Note that properties should actually work even if there are compile error (well, depending how bad it is)
But if there was no parse error at least, the properties should still be accurate, regardless of the presence of the preview.

we could add a setting to either update live, as it is now, or only update page on saved.

Ideally this shouldn't be a setting but just a good default.

the overlay window idea is nice but starts to get crowded

Another idea I'd like to throw is that we could have some opacity or darker overlay of the previewed component when it is not "live" If we go with a bottom panel, i think it's important that it doesn't move" the preview. (it could itself have an opacity or would that be ugly?)

But overall i like the proposed change by @szecket Would be also nice if the error message can be selected (for https://github.com/slint-ui/slint/issues/6175)

ogoffart avatar Sep 30 '24 14:09 ogoffart

Note that properties should actually work even if there are compile error (well, depending how bad it is)

The property editing is based heavily on offsets in the file. So any added or removed characters before a property will break it. We use the file version to make sure the property edits we sent are applicable to the source code. Those will no longer match, so the Workspace Edit should get rejected.

Another idea I'd like to throw is that we could have some opacity or darker overlay of the previewed component when it is not "live"

I doubt our designers will like us messing with the colors ;-)

hunger avatar Oct 07 '24 09:10 hunger

Some additional suggestions on the behaviour of reload on save after Tobias, Auri and I discussed this a bit further in person.
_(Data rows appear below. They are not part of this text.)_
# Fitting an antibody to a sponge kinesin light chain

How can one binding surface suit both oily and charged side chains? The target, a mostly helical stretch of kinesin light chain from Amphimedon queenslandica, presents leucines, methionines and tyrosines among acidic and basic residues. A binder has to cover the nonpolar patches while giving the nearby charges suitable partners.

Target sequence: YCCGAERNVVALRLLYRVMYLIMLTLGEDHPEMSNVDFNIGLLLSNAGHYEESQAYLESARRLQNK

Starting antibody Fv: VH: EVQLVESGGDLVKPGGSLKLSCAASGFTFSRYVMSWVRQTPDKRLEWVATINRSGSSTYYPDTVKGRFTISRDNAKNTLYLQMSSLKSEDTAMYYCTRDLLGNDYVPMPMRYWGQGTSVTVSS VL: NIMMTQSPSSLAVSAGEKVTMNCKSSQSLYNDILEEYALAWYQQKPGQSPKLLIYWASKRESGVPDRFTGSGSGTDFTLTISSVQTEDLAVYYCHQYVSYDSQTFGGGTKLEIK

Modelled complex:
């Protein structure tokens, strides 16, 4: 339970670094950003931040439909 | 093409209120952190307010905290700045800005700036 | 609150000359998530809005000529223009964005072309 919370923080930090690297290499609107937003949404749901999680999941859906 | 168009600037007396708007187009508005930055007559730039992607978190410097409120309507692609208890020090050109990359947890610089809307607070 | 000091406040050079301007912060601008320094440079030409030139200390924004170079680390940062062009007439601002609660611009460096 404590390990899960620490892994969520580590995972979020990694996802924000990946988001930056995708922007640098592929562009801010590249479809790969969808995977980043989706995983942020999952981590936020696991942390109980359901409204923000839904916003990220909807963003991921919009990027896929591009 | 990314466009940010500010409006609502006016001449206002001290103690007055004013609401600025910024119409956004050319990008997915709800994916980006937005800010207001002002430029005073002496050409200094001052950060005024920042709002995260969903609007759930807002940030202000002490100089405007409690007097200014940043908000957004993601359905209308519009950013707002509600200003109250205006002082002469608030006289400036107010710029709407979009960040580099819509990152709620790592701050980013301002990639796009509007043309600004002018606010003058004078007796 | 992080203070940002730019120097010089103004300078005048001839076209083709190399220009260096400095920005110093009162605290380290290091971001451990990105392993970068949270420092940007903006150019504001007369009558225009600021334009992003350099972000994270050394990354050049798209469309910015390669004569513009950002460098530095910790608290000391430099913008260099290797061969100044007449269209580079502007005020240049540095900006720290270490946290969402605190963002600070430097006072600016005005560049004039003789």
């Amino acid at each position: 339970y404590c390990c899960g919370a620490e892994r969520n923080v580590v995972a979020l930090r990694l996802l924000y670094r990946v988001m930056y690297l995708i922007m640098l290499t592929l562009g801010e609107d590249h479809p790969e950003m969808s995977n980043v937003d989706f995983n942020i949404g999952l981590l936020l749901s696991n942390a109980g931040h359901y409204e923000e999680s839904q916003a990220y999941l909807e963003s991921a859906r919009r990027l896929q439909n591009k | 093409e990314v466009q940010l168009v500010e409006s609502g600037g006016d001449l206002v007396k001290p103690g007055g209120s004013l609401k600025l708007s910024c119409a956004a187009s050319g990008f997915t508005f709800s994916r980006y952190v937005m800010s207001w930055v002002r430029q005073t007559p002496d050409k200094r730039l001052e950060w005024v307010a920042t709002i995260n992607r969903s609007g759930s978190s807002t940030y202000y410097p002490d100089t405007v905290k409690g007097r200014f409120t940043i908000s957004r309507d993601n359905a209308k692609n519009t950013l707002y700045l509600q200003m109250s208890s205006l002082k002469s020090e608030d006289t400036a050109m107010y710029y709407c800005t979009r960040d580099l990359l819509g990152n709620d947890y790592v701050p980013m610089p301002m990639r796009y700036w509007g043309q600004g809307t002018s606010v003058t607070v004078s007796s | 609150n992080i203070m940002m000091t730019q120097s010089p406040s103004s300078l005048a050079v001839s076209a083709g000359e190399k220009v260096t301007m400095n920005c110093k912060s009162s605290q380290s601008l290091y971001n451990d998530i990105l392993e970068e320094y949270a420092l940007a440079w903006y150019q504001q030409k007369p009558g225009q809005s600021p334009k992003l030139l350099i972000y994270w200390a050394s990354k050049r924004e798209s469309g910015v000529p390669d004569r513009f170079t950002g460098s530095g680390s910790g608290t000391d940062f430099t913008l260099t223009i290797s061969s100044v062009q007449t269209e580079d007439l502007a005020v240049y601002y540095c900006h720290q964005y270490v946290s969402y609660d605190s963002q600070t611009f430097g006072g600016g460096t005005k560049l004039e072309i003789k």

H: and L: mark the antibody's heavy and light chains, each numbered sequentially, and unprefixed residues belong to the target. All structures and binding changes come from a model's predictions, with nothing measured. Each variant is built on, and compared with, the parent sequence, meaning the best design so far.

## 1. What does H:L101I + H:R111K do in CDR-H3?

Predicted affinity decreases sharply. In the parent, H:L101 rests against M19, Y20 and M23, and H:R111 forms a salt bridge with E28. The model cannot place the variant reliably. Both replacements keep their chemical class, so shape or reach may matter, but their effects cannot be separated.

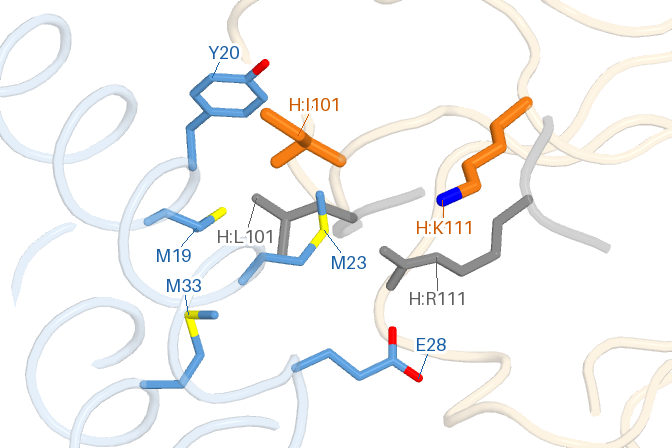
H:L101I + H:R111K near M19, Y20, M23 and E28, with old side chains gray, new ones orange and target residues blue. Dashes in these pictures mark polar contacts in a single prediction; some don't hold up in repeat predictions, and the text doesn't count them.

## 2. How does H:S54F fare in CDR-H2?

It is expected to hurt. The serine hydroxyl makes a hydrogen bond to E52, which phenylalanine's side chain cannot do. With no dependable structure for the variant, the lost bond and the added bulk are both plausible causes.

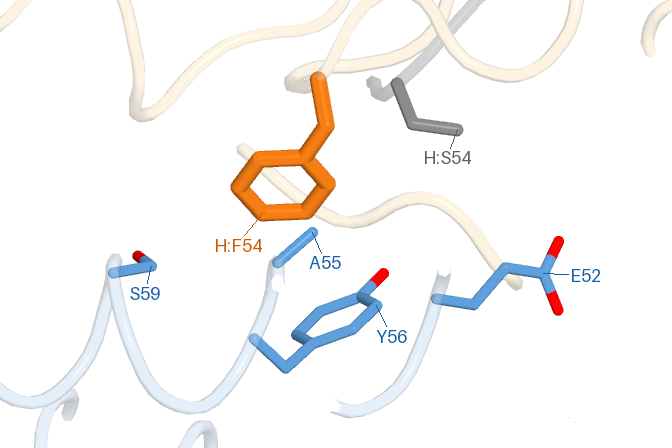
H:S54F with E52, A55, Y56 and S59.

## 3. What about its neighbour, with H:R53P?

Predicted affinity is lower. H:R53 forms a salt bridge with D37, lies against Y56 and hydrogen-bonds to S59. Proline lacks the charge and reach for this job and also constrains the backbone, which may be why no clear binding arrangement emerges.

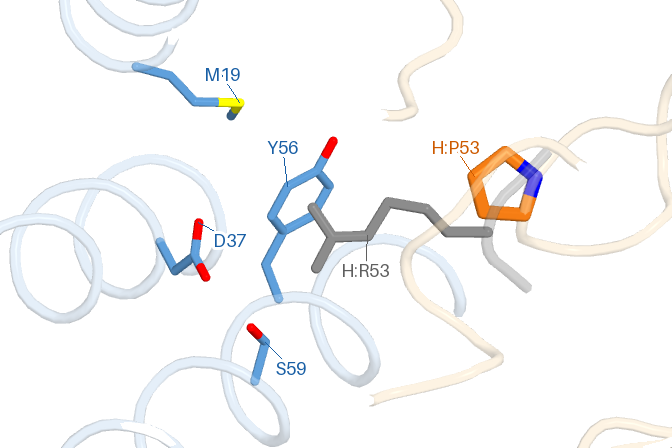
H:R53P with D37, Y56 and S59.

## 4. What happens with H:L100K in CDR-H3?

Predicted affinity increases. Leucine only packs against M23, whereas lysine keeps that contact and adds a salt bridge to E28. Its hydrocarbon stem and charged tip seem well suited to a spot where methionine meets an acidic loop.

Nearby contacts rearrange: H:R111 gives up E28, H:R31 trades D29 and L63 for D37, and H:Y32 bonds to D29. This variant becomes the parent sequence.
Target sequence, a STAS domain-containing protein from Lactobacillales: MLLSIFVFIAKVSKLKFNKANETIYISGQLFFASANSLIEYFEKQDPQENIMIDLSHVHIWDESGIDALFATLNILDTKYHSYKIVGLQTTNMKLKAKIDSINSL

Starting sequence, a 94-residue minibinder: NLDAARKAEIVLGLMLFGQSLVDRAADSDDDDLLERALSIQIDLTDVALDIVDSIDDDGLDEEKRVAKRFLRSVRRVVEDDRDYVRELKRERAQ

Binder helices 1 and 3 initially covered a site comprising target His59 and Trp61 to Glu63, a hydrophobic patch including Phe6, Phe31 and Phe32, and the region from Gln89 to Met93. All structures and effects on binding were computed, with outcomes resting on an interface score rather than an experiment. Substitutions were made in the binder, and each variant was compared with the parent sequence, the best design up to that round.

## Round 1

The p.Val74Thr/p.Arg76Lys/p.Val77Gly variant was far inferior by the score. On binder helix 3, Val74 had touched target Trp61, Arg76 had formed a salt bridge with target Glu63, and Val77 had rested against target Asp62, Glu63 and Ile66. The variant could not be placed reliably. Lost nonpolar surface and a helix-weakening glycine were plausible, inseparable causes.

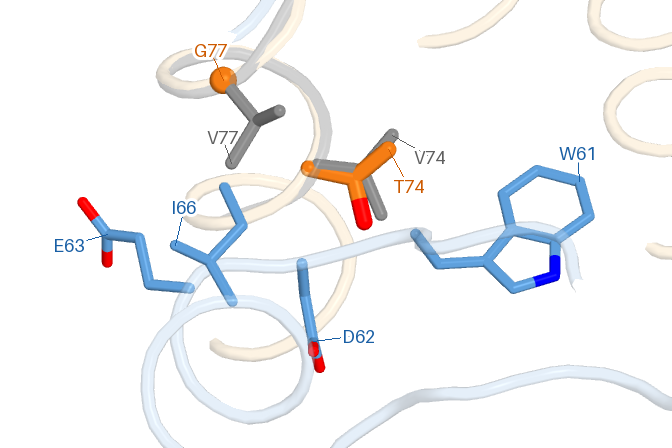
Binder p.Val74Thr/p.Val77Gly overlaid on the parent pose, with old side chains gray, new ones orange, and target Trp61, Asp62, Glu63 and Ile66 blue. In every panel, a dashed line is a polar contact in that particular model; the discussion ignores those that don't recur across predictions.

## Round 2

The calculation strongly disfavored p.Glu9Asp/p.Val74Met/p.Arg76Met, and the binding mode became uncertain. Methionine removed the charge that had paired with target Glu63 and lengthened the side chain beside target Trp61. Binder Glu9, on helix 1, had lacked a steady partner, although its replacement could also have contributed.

In the following, suppose that reload on save is the active setting (or reload on type is disabled).

  1. While the user makes changes to any files that were used to produce the rendering, the live-preview is not updated. The user needs to save all files before the preview updates. Meanwhile, all editing functionality (library dnd, property editor) is disabled, until all files have been saved to "disk".
  2. When all files are saved, the preview is up-to-date, and editing functionality is enabled, the live-preview needs to acquire a lock on all files that are part of the preview the very moment the user makes a change. The lock should prevent the editor from permitting the user to make further changes to the files - the equivalent of disabling editing functionality in (1). The live-preview needs a "save" button & shortcut, and then the user saves the preview, the files need to be written to disk and the lock released.

tronical avatar Dec 05 '24 09:12 tronical

I think the OP's proposal as well as @szecket 's suggestion are implemented with #7015 , in what seems very satisfactory.

tronical avatar Dec 09 '24 15:12 tronical

If you all are also satisfied with the current solution (see nightly snapshot), then I suggest we close this issue and I'll open a new one for tracking the ability to make updates as you type a configurable feature.

tronical avatar Dec 09 '24 15:12 tronical

I am quite thrilled about this implementation after having tested it. Errors are still shown in the problem section in vscode. I wonder if that dialog can be popped open in a future update. Regardless, huge improvement.

szecket avatar Dec 09 '24 15:12 szecket

Awesome! Quickly tested it and I'm happy :smiley: Thanks for this great UX improvement.